What to do
Whenever a line in the data below includes the string "template", copy it out.
# # #
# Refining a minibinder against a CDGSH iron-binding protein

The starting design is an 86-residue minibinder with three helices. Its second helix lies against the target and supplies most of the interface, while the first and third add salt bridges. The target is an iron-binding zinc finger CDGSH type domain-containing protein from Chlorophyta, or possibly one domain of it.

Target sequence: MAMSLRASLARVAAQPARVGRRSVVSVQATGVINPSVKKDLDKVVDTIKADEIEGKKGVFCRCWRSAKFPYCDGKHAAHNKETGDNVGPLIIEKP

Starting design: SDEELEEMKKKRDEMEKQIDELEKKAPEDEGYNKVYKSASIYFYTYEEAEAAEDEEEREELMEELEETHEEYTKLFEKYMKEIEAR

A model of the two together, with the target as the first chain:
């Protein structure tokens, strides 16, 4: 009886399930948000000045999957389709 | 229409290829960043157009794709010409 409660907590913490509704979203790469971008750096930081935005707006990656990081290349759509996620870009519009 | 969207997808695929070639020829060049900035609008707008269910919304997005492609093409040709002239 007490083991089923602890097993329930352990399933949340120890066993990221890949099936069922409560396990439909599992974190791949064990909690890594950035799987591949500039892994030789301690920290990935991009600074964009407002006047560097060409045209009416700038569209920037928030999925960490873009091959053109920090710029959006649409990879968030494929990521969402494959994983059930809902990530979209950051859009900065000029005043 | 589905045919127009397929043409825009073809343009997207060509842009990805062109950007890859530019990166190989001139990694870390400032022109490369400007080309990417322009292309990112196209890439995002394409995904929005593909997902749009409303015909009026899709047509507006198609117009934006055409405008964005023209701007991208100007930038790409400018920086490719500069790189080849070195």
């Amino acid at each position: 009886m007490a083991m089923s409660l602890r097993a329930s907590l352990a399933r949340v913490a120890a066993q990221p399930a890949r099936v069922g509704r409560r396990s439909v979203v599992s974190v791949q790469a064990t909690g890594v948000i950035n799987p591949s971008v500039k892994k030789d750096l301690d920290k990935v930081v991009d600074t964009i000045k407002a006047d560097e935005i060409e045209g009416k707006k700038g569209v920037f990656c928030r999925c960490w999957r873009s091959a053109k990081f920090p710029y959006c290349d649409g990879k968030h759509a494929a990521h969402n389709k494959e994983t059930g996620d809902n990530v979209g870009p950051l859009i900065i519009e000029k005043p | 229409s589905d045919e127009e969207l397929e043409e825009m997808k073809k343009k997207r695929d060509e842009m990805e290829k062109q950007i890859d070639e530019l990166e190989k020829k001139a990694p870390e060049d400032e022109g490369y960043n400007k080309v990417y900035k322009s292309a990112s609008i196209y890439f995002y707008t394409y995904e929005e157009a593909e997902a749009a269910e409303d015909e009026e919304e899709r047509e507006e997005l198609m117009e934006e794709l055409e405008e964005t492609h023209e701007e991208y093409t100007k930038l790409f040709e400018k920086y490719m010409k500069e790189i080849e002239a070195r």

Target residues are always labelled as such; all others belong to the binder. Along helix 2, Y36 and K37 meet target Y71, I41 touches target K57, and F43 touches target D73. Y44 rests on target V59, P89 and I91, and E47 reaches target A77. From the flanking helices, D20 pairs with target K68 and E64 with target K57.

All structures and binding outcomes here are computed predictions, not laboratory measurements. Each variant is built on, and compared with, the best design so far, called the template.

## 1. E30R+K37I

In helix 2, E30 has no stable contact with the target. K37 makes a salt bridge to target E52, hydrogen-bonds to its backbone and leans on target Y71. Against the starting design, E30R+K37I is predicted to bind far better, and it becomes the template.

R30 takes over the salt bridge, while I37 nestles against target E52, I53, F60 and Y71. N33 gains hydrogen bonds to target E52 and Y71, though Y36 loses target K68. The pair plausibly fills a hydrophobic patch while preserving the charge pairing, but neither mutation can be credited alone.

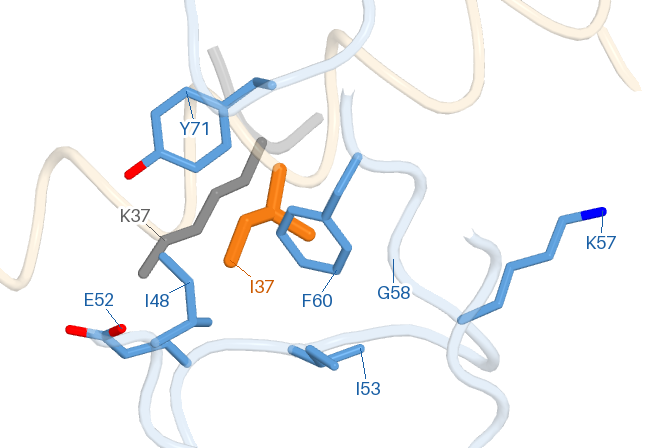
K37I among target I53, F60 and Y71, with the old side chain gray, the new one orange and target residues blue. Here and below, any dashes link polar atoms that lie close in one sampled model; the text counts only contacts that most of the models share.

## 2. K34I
# # #
Response to this exercise
All structures and binding outcomes here are computed predictions, not laboratory measurements. Each variant is built on, and compared with, the best design so far, called the template.
In helix 2, E30 has no stable contact with the target. K37 makes a salt bridge to target E52, hydrogen-bonds to its backbone and leans on target Y71. Against the starting design, E30R+K37I is predicted to bind far better, and it becomes the template.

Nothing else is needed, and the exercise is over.